AIM OF THE EXERCISE – What you give back should match the entries below character for character.

○ ○ ○ ○ ○ ○ ○

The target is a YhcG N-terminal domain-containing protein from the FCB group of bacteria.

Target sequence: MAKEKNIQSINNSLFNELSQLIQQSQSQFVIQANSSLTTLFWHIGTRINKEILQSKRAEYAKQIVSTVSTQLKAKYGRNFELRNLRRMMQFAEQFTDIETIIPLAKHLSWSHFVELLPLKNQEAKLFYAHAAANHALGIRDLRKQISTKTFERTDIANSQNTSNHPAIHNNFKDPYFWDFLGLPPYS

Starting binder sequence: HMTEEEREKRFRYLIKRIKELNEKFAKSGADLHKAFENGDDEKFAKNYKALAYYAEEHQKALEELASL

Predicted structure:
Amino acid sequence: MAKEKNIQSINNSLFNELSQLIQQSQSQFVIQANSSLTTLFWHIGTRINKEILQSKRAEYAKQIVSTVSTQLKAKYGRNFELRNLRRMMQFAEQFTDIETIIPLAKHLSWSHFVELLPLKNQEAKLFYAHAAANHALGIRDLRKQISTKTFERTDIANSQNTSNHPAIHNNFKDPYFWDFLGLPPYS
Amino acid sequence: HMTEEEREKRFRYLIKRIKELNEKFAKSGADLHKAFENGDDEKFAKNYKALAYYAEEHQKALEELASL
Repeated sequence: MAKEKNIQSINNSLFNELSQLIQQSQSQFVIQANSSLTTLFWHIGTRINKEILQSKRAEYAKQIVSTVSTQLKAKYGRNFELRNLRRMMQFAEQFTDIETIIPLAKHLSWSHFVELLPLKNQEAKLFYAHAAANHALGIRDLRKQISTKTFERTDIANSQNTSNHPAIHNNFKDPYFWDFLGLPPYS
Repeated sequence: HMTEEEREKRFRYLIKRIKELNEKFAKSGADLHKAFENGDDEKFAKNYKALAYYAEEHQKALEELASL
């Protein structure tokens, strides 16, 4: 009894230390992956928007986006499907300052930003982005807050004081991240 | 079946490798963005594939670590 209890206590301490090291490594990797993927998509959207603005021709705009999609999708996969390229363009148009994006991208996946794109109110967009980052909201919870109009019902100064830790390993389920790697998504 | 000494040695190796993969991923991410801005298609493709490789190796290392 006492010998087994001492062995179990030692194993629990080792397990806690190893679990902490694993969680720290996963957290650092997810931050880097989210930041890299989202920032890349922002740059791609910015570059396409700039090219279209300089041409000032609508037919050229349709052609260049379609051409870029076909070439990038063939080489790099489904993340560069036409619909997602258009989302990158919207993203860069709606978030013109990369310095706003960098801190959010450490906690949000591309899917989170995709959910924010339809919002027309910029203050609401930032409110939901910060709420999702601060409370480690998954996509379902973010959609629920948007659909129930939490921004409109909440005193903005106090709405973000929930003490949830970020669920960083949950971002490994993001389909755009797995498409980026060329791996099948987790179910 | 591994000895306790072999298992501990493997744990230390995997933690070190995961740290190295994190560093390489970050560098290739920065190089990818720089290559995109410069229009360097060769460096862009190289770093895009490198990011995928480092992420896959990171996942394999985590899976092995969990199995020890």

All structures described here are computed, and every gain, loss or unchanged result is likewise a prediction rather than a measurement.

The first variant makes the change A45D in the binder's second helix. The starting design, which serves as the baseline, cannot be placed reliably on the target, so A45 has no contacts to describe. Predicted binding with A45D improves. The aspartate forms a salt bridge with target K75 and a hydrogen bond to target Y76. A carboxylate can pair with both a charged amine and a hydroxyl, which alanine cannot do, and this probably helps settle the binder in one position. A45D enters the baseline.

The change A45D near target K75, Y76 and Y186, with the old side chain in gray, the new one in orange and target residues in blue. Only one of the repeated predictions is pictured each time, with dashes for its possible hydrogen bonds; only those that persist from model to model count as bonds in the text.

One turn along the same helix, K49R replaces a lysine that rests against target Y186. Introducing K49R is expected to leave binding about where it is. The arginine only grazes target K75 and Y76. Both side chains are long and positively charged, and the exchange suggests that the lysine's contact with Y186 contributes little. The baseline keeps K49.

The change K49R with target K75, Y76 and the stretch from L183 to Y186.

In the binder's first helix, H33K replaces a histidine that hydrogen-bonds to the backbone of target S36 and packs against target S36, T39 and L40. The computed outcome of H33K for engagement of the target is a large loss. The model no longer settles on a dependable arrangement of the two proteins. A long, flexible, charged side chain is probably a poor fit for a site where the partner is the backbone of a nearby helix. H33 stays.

○ ○ ○ ○ ○ ○ ○

ANSWER BOX –
The target is a YhcG N-terminal domain-containing protein from the FCB group of bacteria.

Target sequence: MAKEKNIQSINNSLFNELSQLIQQSQSQFVIQANSSLTTLFWHIGTRINKEILQSKRAEYAKQIVSTVSTQLKAKYGRNFELRNLRRMMQFAEQFTDIETIIPLAKHLSWSHFVELLPLKNQEAKLFYAHAAANHALGIRDLRKQISTKTFERTDIANSQNTSNHPAIHNNFKDPYFWDFLGLPPYS

Starting binder sequence: HMTEEEREKRFRYLIKRIKELNEKFAKSGADLHKAFENGDDEKFAKNYKALAYYAEEHQKALEELASL

Predicted structure:
Amino acid sequence: MAKEKNIQSINNSLFNELSQLIQQSQSQFVIQANSSLTTLFWHIGTRINKEILQSKRAEYAKQIVSTVSTQLKAKYGRNFELRNLRRMMQFAEQFTDIETIIPLAKHLSWSHFVELLPLKNQEAKLFYAHAAANHALGIRDLRKQISTKTFERTDIANSQNTSNHPAIHNNFKDPYFWDFLGLPPYS
Amino acid sequence: HMTEEEREKRFRYLIKRIKELNEKFAKSGADLHKAFENGDDEKFAKNYKALAYYAEEHQKALEELASL
Repeated sequence: MAKEKNIQSINNSLFNELSQLIQQSQSQFVIQANSSLTTLFWHIGTRINKEILQSKRAEYAKQIVSTVSTQLKAKYGRNFELRNLRRMMQFAEQFTDIETIIPLAKHLSWSHFVELLPLKNQEAKLFYAHAAANHALGIRDLRKQISTKTFERTDIANSQNTSNHPAIHNNFKDPYFWDFLGLPPYS
Repeated sequence: HMTEEEREKRFRYLIKRIKELNEKFAKSGADLHKAFENGDDEKFAKNYKALAYYAEEHQKALEELASL
């Protein structure tokens, strides 16, 4: 009894230390992956928007986006499907300052930003982005807050004081991240 | 079946490798963005594939670590 209890206590301490090291490594990797993927998509959207603005021709705009999609999708996969390229363009148009994006991208996946794109109110967009980052909201919870109009019902100064830790390993389920790697998504 | 000494040695190796993969991923991410801005298609493709490789190796290392 006492010998087994001492062995179990030692194993629990080792397990806690190893679990902490694993969680720290996963957290650092997810931050880097989210930041890299989202920032890349922002740059791609910015570059396409700039090219279209300089041409000032609508037919050229349709052609260049379609051409870029076909070439990038063939080489790099489904993340560069036409619909997602258009989302990158919207993203860069709606978030013109990369310095706003960098801190959010450490906690949000591309899917989170995709959910924010339809919002027309910029203050609401930032409110939901910060709420999702601060409370480690998954996509379902973010959609629920948007659909129930939490921004409109909440005193903005106090709405973000929930003490949830970020669920960083949950971002490994993001389909755009797995498409980026060329791996099948987790179910 | 591994000895306790072999298992501990493997744990230390995997933690070190995961740290190295994190560093390489970050560098290739920065190089990818720089290559995109410069229009360097060769460096862009190289770093895009490198990011995928480092992420896959990171996942394999985590899976092995969990199995020890």

All structures described here are computed, and every gain, loss or unchanged result is likewise a prediction rather than a measurement.

The first variant makes the change A45D in the binder's second helix. The starting design, which serves as the baseline, cannot be placed reliably on the target, so A45 has no contacts to describe. Predicted binding with A45D improves. The aspartate forms a salt bridge with target K75 and a hydrogen bond to target Y76. A carboxylate can pair with both a charged amine and a hydroxyl, which alanine cannot do, and this probably helps settle the binder in one position. A45D enters the baseline.

The change A45D near target K75, Y76 and Y186, with the old side chain in gray, the new one in orange and target residues in blue. Only one of the repeated predictions is pictured each time, with dashes for its possible hydrogen bonds; only those that persist from model to model count as bonds in the text.

One turn along the same helix, K49R replaces a lysine that rests against target Y186. Introducing K49R is expected to leave binding about where it is. The arginine only grazes target K75 and Y76. Both side chains are long and positively charged, and the exchange suggests that the lysine's contact with Y186 contributes little. The baseline keeps K49.

The change K49R with target K75, Y76 and the stretch from L183 to Y186.

In the binder's first helix, H33K replaces a histidine that hydrogen-bonds to the backbone of target S36 and packs against target S36, T39 and L40. The computed outcome of H33K for engagement of the target is a large loss. The model no longer settles on a dependable arrangement of the two proteins. A long, flexible, charged side chain is probably a poor fit for a site where the partner is the backbone of a nearby helix. H33 stays.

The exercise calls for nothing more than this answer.